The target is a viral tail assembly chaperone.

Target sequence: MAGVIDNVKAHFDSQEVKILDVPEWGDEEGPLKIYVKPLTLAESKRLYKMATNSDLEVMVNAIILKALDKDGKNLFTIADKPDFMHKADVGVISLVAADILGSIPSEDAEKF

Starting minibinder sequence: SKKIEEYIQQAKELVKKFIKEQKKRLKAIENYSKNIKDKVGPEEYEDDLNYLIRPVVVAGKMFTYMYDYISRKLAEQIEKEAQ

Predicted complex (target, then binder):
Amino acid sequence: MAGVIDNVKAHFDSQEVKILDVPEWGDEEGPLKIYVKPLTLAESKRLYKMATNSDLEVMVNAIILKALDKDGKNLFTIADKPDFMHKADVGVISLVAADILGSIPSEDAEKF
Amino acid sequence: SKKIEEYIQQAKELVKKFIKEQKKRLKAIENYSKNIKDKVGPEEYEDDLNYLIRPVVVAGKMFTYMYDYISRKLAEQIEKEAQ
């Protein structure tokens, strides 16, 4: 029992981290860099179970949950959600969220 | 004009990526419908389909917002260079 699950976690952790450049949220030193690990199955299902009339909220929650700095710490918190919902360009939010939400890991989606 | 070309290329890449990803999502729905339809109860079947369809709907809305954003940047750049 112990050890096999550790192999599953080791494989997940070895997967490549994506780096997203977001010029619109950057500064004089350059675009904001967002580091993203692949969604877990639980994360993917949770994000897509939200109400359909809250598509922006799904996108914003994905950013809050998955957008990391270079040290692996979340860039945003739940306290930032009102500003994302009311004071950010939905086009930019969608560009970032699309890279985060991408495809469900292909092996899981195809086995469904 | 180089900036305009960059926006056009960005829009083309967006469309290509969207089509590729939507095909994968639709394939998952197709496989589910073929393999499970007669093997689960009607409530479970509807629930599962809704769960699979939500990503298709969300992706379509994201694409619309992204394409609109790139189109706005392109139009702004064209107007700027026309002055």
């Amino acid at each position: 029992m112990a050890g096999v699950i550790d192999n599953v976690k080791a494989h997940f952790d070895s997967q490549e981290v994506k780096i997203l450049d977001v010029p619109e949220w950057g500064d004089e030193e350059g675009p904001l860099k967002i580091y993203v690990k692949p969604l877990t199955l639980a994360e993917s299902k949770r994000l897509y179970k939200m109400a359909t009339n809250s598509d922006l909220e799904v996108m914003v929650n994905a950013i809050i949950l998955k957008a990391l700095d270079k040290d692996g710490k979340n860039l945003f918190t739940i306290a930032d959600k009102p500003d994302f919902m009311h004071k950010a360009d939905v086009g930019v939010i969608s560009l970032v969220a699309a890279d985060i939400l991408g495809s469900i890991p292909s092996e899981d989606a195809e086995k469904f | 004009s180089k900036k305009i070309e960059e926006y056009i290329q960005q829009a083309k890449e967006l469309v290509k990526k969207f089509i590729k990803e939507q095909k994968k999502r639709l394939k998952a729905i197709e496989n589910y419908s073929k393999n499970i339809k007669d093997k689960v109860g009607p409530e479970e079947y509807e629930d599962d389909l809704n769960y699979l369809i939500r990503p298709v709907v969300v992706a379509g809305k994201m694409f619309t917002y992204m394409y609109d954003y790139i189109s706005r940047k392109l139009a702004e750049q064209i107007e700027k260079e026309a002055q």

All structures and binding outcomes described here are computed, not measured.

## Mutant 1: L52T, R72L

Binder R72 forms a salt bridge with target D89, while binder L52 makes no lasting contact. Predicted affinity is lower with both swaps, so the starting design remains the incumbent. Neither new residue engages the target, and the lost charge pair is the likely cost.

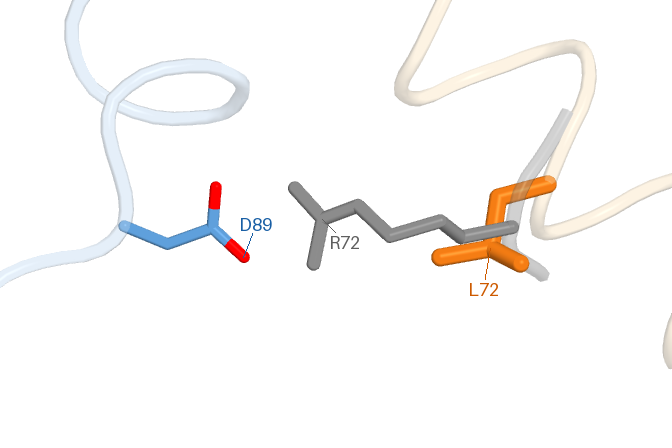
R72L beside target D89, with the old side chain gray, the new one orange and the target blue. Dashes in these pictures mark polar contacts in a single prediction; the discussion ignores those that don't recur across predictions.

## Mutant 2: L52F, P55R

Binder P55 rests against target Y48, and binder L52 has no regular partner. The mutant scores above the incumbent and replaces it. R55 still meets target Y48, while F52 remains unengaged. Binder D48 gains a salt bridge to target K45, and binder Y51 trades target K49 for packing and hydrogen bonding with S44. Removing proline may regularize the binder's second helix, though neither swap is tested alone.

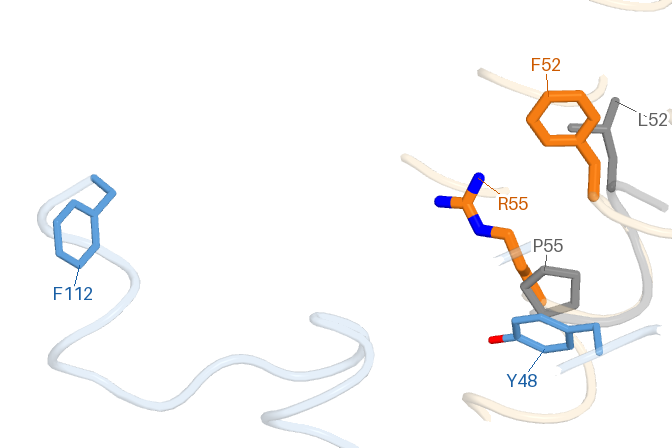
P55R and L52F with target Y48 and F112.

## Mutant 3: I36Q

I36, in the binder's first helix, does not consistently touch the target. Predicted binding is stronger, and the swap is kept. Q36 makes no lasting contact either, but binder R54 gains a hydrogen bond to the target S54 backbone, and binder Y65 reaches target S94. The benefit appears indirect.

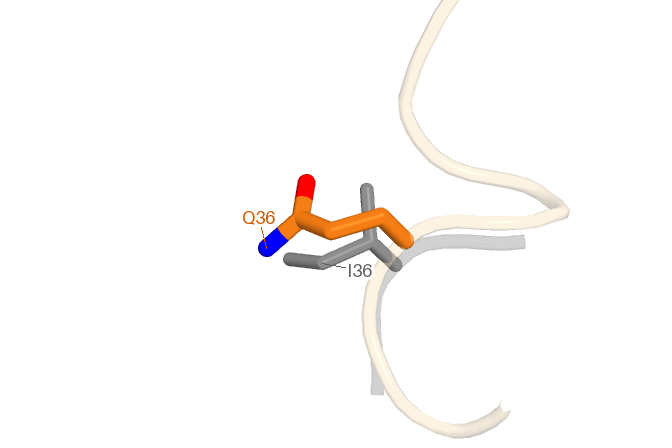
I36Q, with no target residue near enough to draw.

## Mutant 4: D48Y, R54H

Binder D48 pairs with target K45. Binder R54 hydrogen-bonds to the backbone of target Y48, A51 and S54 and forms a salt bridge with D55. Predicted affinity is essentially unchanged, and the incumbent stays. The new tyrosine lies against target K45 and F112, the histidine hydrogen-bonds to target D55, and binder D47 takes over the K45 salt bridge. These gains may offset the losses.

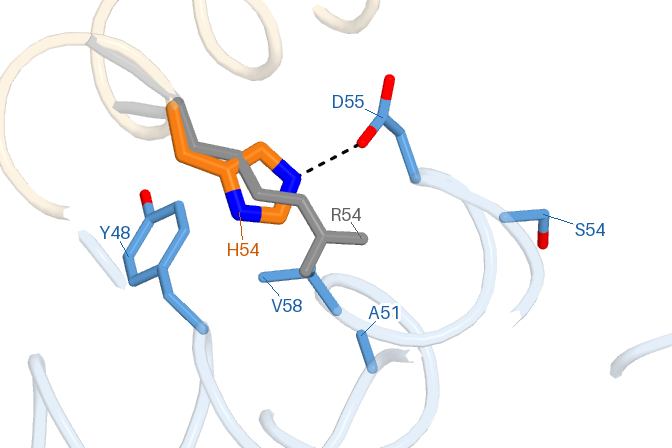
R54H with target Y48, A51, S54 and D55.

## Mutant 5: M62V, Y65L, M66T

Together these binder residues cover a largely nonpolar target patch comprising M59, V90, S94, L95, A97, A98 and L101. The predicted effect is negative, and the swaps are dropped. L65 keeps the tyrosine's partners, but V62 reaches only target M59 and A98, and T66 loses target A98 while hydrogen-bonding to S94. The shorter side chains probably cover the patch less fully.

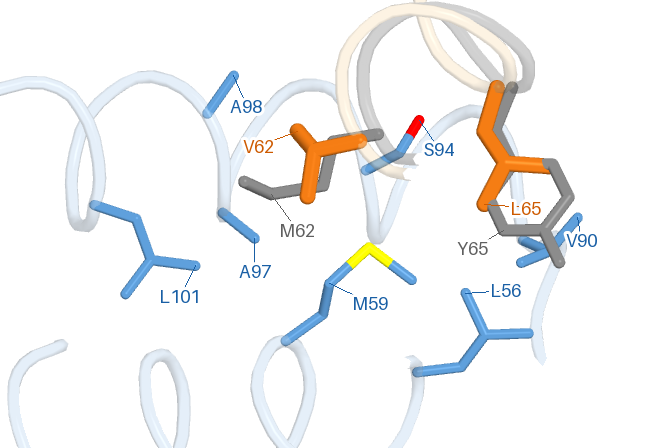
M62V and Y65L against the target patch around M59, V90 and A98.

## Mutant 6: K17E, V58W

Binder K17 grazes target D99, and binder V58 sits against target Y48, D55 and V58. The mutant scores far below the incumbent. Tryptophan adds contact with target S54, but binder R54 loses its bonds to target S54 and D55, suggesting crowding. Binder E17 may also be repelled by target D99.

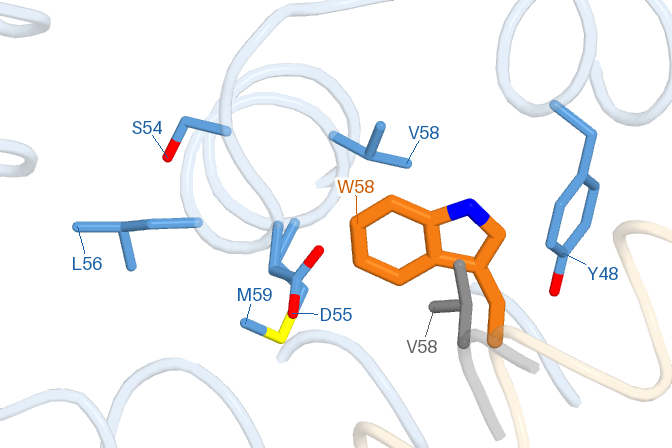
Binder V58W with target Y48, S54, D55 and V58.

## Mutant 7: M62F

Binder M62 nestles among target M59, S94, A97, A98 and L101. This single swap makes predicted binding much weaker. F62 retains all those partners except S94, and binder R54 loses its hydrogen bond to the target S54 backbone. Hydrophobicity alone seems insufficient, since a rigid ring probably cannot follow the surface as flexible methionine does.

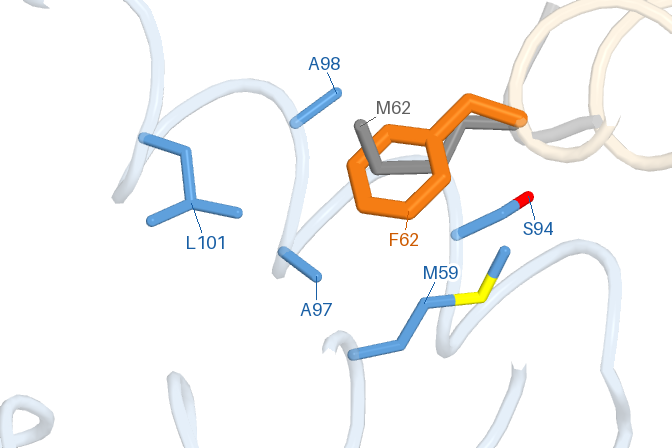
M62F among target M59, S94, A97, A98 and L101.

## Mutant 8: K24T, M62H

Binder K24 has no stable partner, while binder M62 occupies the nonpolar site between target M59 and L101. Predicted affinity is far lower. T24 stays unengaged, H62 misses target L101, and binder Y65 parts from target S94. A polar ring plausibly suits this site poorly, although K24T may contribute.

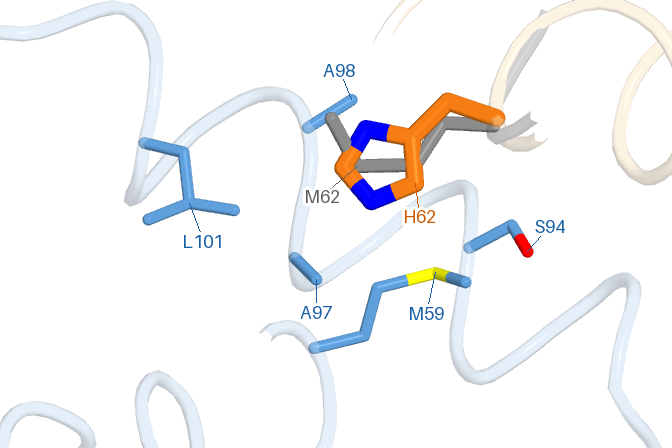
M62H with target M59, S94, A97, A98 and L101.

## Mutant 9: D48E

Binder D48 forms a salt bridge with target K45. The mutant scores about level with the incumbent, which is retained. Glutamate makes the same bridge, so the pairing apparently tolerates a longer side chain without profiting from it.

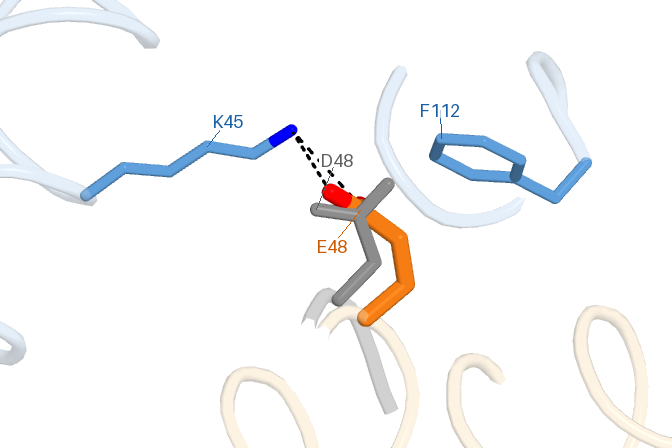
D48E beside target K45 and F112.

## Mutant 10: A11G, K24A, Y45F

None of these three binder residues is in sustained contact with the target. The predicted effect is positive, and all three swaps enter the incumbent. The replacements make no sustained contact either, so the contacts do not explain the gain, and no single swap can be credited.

________________________________________

Lines containing the string "MAGVIDNVKAHFDSQEVKILDVPEWGDEEGPLKIYVKPLTLAESKRLYKMATNSDLEVMVNAIILKALDKDGKNLFTIADKPDFMHKADVGVISLVAADILGSIPSEDAEKF" are the ones to copy from the entries above.

#### EXERCISE SOLUTION
Target sequence: MAGVIDNVKAHFDSQEVKILDVPEWGDEEGPLKIYVKPLTLAESKRLYKMATNSDLEVMVNAIILKALDKDGKNLFTIADKPDFMHKADVGVISLVAADILGSIPSEDAEKF
Amino acid sequence: MAGVIDNVKAHFDSQEVKILDVPEWGDEEGPLKIYVKPLTLAESKRLYKMATNSDLEVMVNAIILKALDKDGKNLFTIADKPDFMHKADVGVISLVAADILGSIPSEDAEKF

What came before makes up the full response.